If you should decide to read this entry:
Keeping this window open, open a new internet window and look on MySpace music for the song “I’ll Follow The Sun” by the Beatles. Play it. Read from this point on.
A record spins in its player. Newspapers surround the antique looking apparatus in the warmly lit apartment. The wood blinds are slatted open and the orange setting sun shines through, leaving a sequence of bright and dark linear patterns on the wood flooring.
The walls are bare and dirty in places his hand prints had polluted in all the common places he would lean while talking to her after a hard day at work. A box populates the open floors that she stands on. She looks around her at the picture frames and packing materials on the floor. A picture of the two of them in a sweet embrace, some old love notes and movie tickets from various dates surround her. She looks at her hand, the mark of the ring still present on her finger. She runs that empty hand through her hair, exhaling in bereavement.
She walks into the hall between the bedroom and the bathroom. A bare mattress stares her in the face. She freezes for a moment to confront it, then continues into the small restroom. No towels inhabiting the rack and no shower curtain upon the rod. She opens the medicine cabinet she already knows is empty, looking herself in the eye as she does. It’s spotless. “And now the time has come/and so, my love, I must go” the song echoes her heart. As she closes the cabinet, she has a slight grin upon her face, though a tear kisses her cheek.
With a last look around, she realizes that what she is looking for is not going to be found in any cabinet or upon any wall of the apartment. It was gone and no matter how long she searched, the answer would not be found. She returns to the living room, unplugging the record player and placing it, the last of the pictures, and the unused newspaper a into the empty box on the floor. A dispenser of khaki packing tape runs over the top of a crisp new box and seals it. She leaves the gold key on the lit up and otherwise cheery window ledge, and the somehow-romantic image stays imprinted in her memory. She reaches towards the front door.
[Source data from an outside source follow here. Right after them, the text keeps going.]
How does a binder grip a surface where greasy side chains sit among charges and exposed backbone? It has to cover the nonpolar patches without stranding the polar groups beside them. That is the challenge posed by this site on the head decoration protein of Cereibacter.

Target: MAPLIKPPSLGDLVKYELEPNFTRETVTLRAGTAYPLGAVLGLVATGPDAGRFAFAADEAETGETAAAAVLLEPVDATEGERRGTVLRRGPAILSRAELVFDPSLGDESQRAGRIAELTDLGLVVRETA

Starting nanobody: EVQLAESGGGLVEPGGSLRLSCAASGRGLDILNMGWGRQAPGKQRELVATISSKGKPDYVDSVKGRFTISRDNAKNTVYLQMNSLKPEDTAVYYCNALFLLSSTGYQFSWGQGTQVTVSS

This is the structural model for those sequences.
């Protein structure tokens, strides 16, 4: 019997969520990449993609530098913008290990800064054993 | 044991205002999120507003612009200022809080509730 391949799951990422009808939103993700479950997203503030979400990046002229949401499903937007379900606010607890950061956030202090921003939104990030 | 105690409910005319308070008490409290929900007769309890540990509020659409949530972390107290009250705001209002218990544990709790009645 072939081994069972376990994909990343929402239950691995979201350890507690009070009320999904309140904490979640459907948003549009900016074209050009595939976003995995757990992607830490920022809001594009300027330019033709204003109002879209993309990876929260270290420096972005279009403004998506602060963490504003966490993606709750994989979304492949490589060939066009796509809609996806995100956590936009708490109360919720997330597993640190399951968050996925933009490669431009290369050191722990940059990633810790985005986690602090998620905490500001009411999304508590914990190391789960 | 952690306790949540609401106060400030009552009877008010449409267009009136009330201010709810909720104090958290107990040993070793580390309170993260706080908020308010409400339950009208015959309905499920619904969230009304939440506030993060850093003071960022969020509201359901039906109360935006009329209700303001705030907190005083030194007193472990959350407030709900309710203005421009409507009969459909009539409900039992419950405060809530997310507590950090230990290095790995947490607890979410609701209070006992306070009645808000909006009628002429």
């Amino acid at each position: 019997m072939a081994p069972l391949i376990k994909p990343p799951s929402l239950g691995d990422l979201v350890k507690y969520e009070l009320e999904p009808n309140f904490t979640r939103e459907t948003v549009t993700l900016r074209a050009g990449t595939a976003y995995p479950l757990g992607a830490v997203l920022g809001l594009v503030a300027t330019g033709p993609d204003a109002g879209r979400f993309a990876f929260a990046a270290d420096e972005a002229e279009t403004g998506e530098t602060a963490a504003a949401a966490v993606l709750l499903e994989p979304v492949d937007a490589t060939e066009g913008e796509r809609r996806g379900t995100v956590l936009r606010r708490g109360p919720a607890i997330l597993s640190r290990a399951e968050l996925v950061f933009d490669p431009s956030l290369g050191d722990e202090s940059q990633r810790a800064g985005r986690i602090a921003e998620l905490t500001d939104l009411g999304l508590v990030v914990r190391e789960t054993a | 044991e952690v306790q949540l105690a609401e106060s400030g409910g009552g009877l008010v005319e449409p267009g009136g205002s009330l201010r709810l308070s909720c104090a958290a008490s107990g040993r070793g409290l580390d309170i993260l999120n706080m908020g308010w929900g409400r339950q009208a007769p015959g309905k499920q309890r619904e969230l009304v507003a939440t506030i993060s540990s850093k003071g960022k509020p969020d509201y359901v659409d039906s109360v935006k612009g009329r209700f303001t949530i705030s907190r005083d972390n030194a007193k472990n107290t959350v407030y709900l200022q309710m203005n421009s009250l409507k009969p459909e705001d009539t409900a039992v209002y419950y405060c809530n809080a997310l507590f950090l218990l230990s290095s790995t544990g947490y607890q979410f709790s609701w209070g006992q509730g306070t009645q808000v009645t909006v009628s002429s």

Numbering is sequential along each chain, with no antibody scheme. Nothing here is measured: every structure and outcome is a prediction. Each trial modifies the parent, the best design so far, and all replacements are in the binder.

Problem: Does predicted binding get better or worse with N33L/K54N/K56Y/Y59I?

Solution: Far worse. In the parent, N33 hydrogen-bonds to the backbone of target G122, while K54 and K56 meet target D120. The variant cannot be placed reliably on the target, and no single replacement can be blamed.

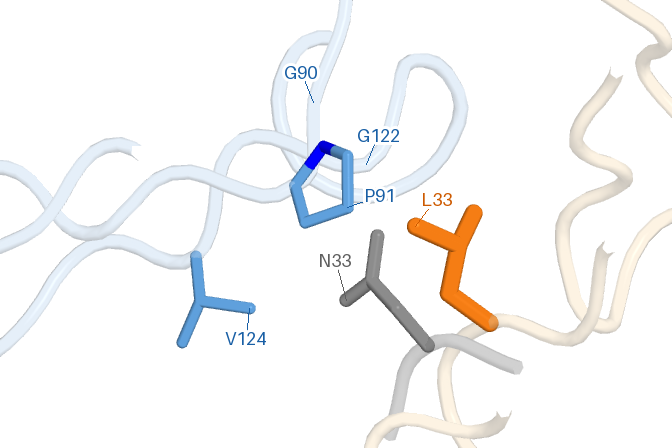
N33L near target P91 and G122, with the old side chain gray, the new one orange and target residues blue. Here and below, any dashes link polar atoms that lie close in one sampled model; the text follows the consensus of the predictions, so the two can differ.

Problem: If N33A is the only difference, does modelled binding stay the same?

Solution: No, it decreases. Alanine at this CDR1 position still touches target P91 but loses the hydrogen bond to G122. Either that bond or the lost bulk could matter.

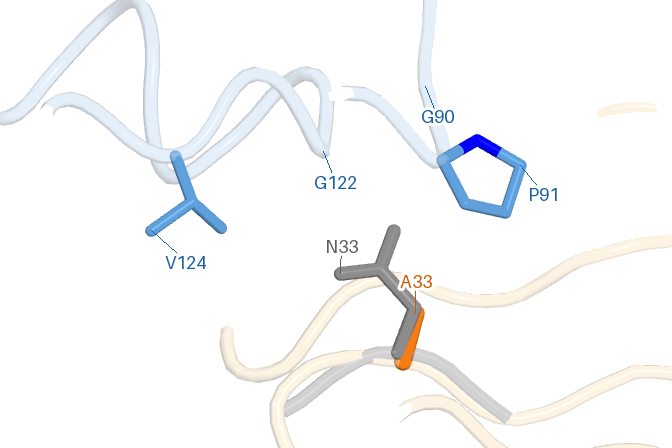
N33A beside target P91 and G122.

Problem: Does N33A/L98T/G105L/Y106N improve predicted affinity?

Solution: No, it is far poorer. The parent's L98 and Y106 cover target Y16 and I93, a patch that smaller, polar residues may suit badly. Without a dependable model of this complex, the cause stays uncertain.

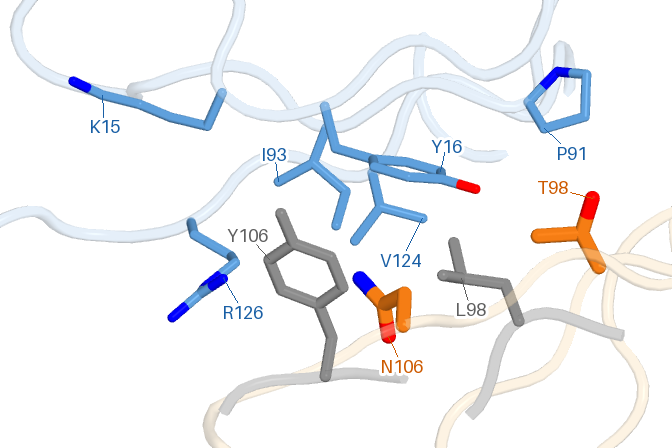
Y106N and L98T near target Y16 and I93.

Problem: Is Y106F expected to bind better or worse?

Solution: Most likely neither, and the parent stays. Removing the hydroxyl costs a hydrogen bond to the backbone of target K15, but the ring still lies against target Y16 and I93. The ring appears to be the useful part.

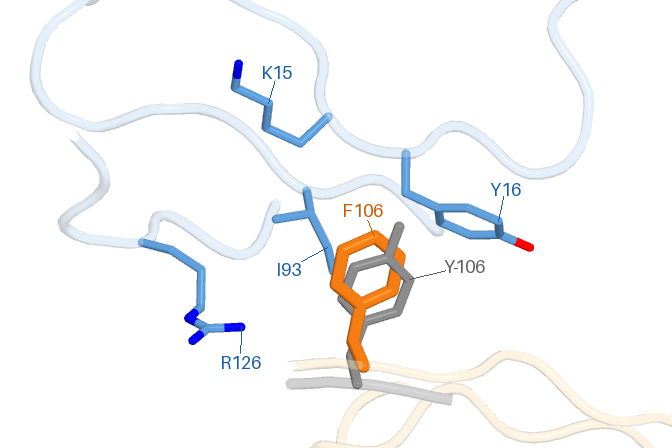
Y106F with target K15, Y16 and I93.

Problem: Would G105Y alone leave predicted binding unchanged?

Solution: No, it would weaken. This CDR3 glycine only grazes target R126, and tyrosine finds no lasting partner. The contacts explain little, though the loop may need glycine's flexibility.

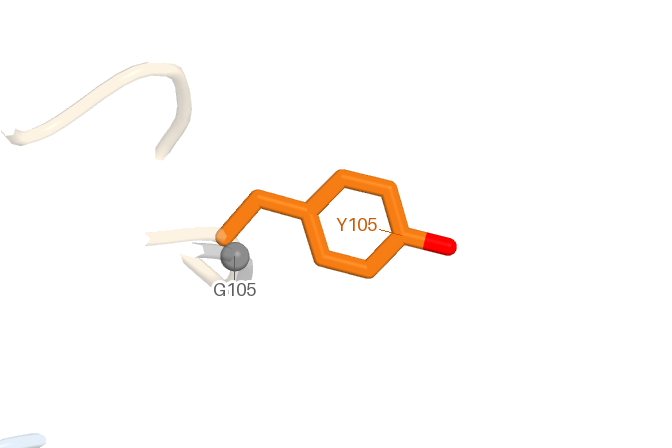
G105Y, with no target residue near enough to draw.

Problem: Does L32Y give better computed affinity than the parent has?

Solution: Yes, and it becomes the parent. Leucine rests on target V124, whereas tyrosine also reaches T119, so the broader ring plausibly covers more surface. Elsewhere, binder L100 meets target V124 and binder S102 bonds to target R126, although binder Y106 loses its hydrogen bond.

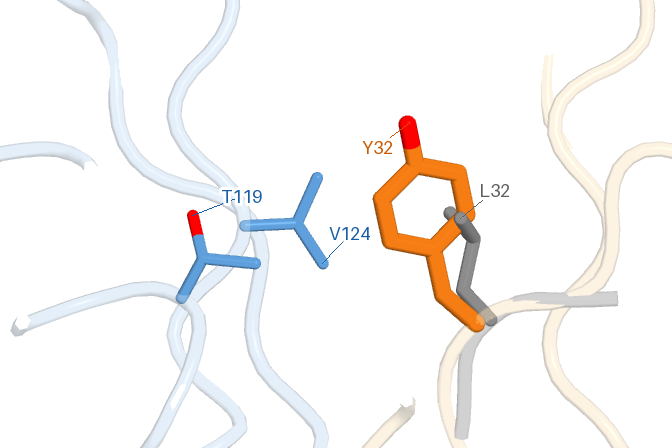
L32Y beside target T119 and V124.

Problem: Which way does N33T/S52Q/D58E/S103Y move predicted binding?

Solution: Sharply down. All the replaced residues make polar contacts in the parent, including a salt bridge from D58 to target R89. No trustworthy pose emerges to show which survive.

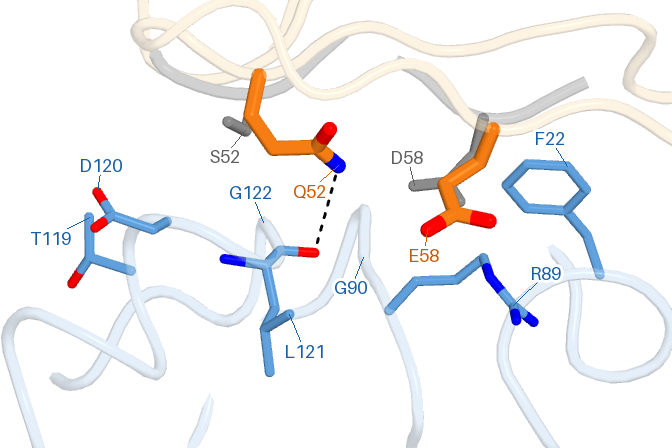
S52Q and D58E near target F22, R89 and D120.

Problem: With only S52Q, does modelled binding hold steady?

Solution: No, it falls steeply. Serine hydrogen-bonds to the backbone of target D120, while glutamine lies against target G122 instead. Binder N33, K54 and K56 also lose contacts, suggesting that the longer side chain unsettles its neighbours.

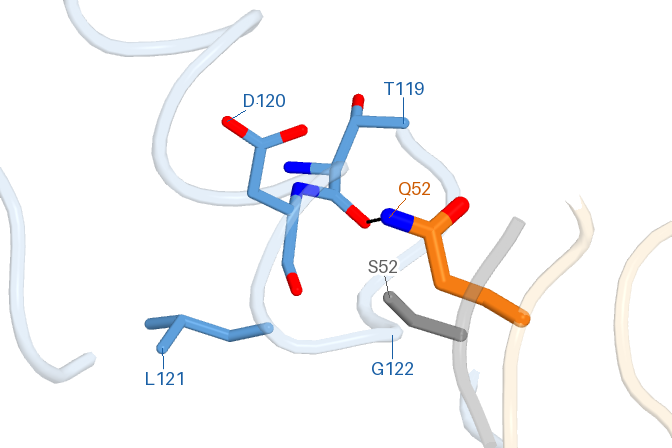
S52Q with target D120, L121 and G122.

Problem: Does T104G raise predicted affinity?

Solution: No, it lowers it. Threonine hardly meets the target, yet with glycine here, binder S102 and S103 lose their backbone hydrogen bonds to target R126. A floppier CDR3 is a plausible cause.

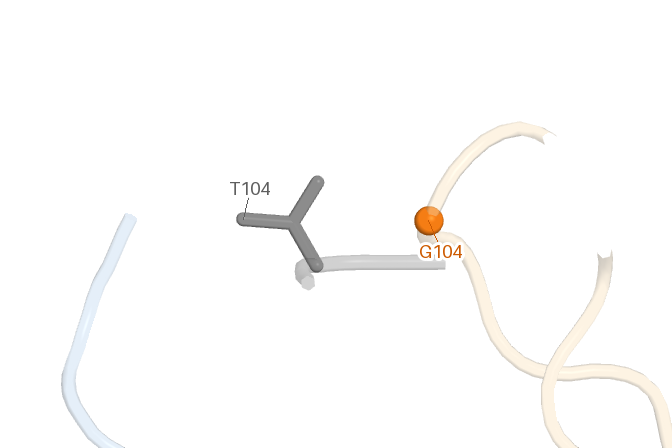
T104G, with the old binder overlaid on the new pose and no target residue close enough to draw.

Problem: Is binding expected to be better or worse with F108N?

“…And though I lose a friend/ In the end you will know/ Oh/ One day you’ll find/ That I have gone/ But tomorrow may rain so/ I’ll follow the sun” the song finishes in her mind. She turns the bottom lock for the last time and closes the door behind her. With the crisp crunch of the door setting sturdily between it’s frame, everything has ended. Her dragging footsteps are heard as she walks reluctantly down the concrete stairs and through the gate of the courtyard with a grin on her face.
Life isn’t ending. It has just begun.